» EXERCISE BRIEF
The lines to copy are those holding the string "called" in the entries below.

*** LISTED RECORDS Section Begins ***

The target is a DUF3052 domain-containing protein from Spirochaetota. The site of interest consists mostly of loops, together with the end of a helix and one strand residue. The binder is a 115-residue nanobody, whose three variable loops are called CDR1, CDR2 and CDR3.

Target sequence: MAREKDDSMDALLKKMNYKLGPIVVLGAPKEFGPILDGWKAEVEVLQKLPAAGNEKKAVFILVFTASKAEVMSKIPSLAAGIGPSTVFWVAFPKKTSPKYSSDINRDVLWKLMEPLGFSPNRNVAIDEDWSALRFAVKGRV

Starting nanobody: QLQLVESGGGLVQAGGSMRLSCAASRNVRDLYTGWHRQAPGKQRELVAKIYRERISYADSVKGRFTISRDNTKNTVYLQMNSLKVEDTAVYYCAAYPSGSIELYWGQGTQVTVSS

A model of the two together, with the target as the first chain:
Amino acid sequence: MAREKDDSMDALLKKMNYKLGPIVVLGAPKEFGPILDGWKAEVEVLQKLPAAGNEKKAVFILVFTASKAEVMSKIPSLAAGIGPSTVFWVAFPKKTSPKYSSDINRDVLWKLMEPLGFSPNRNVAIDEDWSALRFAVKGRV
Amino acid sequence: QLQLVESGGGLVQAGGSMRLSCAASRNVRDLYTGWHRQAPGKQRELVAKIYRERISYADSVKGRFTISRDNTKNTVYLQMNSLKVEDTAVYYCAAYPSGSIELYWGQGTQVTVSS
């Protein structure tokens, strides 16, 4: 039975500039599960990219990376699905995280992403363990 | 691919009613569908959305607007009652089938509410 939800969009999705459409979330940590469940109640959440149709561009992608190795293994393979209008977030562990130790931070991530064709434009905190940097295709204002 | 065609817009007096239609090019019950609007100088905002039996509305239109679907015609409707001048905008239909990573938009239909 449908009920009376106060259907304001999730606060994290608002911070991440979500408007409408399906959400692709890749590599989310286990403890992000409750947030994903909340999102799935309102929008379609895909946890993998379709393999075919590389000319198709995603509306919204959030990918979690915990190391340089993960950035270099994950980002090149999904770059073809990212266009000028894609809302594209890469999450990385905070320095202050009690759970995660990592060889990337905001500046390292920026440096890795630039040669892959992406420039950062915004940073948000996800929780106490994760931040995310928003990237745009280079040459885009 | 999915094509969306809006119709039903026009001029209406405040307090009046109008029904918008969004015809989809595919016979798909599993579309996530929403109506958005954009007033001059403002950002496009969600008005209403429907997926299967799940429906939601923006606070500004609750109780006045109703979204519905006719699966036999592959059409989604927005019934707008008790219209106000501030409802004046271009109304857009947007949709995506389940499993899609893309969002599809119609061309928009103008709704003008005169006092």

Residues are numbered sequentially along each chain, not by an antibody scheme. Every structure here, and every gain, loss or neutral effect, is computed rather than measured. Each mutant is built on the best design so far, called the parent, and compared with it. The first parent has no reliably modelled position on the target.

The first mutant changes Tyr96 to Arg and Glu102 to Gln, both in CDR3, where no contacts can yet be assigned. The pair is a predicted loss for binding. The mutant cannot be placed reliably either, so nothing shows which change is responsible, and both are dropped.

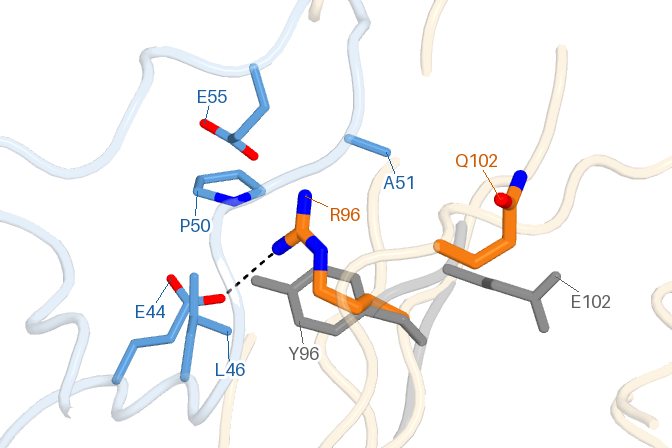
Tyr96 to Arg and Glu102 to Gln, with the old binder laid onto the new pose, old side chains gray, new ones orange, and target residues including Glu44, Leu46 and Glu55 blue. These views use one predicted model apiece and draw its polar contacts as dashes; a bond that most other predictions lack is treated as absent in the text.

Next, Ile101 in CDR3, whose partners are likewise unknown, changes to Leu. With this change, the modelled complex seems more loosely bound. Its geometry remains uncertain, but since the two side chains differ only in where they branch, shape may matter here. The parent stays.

*** LISTED RECORDS Section Ends ***

» ANSWER BOX
The target is a DUF3052 domain-containing protein from Spirochaetota. The site of interest consists mostly of loops, together with the end of a helix and one strand residue. The binder is a 115-residue nanobody, whose three variable loops are called CDR1, CDR2 and CDR3.
Residues are numbered sequentially along each chain, not by an antibody scheme. Every structure here, and every gain, loss or neutral effect, is computed rather than measured. Each mutant is built on the best design so far, called the parent, and compared with it. The first parent has no reliably modelled position on the target.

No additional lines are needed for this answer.